Among the records that follow, set down only the lines from the one containing "User: Tell me whether F33M/Y97P" to the one containing "Model: Worse. In", both included, exactly.
======== Available records
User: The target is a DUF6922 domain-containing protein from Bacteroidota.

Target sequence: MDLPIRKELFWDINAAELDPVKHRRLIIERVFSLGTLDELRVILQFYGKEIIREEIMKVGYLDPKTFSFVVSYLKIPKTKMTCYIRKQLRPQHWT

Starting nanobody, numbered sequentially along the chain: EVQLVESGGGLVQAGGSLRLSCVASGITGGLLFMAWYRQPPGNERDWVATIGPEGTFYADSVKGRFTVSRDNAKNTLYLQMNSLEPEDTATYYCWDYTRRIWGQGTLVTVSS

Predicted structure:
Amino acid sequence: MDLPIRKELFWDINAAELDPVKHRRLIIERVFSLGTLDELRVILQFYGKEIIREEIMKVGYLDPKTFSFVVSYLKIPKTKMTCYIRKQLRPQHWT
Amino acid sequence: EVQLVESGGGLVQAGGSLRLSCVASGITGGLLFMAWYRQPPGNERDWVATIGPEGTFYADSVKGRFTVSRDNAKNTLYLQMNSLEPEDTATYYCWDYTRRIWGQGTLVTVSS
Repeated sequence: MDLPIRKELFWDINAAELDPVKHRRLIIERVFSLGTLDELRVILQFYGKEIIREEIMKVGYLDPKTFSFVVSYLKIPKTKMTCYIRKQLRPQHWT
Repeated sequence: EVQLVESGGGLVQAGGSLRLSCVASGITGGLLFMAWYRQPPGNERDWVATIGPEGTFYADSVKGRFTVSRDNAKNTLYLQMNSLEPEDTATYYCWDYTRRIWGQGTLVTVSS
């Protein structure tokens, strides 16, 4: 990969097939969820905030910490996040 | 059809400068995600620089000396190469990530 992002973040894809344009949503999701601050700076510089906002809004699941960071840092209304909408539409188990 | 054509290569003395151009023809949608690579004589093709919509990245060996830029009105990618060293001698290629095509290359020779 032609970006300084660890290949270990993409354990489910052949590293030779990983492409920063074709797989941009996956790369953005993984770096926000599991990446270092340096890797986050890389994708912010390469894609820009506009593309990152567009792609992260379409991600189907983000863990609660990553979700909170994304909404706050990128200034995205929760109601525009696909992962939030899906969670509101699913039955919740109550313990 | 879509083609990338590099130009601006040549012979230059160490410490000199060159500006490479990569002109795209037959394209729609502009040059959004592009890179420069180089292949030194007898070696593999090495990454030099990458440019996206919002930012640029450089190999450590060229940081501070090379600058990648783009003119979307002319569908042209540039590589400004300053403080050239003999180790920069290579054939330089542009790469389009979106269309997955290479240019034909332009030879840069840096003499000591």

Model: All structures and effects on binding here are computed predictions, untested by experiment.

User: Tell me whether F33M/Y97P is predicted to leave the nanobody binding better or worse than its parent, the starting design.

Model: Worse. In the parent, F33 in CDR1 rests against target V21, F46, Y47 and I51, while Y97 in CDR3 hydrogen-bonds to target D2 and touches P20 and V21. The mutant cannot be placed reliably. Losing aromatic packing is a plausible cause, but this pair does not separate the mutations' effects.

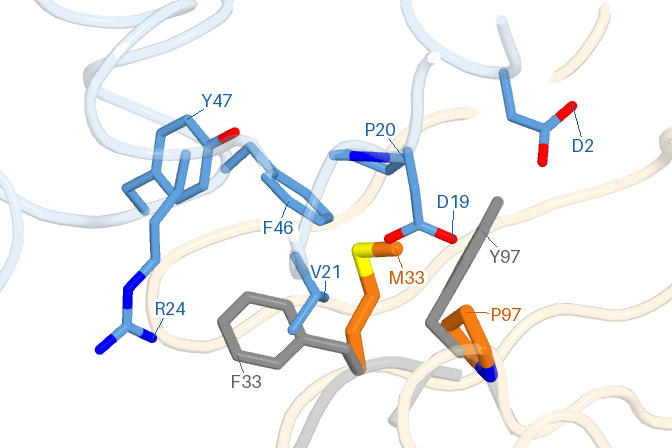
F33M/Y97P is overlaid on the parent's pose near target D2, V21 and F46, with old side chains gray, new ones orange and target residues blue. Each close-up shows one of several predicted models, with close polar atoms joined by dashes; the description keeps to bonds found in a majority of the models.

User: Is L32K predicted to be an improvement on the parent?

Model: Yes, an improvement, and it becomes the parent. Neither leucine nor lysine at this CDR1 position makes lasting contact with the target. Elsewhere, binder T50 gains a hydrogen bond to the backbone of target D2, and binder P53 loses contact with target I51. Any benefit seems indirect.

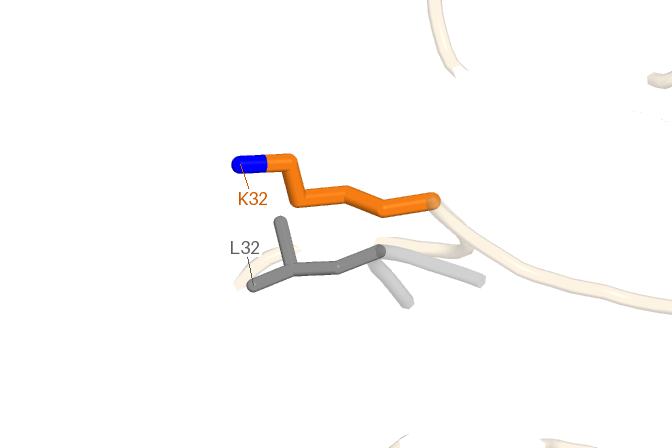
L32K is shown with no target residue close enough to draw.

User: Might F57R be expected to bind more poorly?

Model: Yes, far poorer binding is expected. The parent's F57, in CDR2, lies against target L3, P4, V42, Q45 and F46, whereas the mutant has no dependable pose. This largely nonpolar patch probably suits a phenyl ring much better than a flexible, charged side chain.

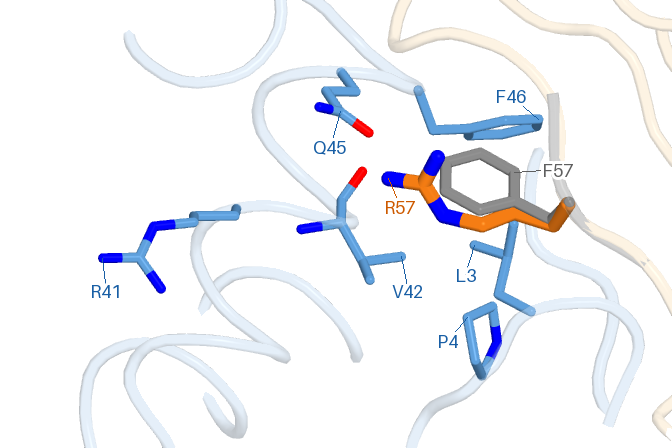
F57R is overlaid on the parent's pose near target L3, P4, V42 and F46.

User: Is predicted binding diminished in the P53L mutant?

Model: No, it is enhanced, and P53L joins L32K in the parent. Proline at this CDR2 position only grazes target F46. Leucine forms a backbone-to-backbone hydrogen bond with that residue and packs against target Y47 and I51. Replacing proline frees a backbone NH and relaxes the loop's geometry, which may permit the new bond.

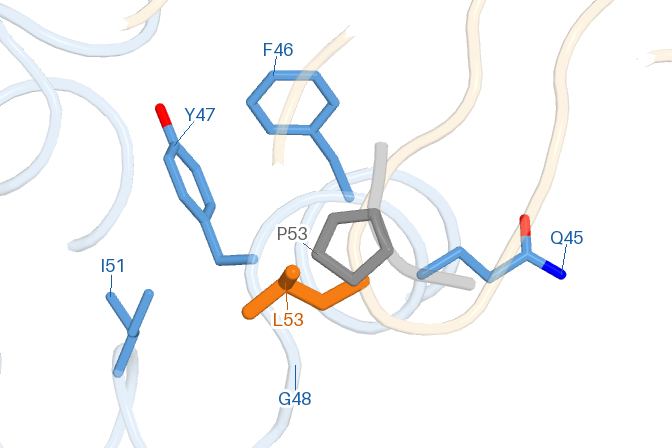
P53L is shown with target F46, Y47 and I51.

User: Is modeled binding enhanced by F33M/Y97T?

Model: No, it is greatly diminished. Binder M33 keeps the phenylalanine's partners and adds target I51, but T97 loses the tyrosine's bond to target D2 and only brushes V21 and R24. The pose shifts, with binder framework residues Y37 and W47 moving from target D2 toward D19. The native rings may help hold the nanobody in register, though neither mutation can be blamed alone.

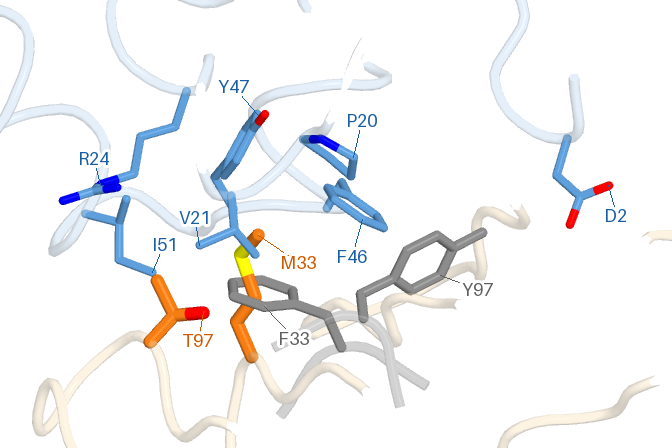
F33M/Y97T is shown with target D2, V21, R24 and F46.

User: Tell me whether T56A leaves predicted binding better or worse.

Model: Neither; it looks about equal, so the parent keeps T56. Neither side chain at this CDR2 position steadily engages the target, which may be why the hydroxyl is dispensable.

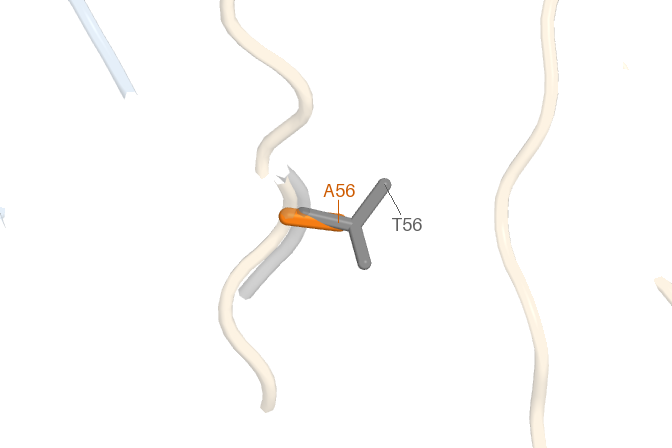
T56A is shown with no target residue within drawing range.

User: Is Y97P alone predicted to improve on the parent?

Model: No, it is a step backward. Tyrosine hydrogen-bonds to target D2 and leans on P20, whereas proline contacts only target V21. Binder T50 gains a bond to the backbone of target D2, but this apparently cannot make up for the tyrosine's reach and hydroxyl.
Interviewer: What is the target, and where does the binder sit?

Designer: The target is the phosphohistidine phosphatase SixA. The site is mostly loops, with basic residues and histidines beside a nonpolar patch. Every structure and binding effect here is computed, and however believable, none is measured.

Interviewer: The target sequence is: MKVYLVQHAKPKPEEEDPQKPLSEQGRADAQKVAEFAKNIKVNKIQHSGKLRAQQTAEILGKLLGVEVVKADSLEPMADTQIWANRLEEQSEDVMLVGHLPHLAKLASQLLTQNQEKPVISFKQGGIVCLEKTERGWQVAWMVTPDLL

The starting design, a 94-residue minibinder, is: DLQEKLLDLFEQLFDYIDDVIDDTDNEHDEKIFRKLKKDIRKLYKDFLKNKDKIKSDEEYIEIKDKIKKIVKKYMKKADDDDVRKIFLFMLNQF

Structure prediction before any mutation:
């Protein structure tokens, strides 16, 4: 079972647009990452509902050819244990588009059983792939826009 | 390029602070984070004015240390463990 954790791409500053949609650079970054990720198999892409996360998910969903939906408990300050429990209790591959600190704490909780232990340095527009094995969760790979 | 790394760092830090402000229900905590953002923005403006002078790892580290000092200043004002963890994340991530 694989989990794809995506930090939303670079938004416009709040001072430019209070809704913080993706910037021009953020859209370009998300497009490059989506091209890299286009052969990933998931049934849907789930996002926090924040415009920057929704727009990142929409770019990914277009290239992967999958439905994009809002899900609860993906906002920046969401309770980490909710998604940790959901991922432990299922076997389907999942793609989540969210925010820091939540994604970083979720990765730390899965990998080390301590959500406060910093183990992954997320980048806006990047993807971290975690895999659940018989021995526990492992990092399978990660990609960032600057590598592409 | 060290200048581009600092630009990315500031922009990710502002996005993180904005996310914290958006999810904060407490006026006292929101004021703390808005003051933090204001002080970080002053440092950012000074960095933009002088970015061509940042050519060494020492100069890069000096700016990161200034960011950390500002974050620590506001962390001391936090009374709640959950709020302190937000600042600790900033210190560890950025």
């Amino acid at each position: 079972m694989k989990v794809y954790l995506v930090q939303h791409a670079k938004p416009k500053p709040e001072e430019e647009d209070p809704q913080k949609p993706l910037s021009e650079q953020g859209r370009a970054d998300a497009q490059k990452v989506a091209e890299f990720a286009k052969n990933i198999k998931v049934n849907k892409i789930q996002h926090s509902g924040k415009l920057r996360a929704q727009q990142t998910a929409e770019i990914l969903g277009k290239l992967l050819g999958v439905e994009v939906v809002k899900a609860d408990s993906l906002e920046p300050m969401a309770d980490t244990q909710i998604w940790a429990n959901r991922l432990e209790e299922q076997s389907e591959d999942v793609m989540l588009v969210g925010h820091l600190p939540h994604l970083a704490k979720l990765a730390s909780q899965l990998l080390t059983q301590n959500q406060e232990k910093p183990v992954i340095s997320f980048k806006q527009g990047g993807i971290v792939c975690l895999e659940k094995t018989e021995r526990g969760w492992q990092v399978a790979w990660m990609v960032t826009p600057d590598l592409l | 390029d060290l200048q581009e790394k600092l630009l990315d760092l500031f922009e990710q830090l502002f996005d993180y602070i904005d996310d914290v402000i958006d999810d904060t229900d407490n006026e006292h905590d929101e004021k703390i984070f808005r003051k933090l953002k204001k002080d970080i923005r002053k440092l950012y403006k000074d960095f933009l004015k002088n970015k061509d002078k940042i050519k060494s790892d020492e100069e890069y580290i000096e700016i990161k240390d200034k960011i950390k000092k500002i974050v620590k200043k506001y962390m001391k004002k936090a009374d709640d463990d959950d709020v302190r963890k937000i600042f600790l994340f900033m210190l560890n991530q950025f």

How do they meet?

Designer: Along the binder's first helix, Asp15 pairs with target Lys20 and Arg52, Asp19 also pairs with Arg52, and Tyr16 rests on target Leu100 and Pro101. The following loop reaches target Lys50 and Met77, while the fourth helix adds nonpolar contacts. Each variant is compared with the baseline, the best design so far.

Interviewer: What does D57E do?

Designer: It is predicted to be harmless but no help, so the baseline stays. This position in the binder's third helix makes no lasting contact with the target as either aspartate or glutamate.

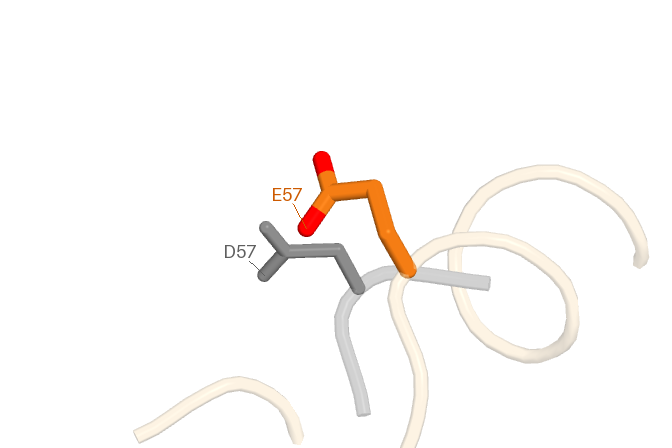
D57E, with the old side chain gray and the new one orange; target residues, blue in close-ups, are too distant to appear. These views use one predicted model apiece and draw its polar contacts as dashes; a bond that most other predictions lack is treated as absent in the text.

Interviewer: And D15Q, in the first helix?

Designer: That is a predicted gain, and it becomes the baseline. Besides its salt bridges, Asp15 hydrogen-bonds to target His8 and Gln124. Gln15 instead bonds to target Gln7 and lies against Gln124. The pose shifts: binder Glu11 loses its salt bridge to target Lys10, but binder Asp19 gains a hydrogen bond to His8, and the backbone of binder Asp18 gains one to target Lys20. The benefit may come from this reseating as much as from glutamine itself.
================
Solution to the exercise:
User: Tell me whether F33M/Y97P is predicted to leave the nanobody binding better or worse than its parent, the starting design.

Model: Worse. In the parent, F33 in CDR1 rests against target V21, F46, Y47 and I51, while Y97 in CDR3 hydrogen-bonds to target D2 and touches P20 and V21. The mutant cannot be placed reliably. Losing aromatic packing is a plausible cause, but this pair does not separate the mutations' effects.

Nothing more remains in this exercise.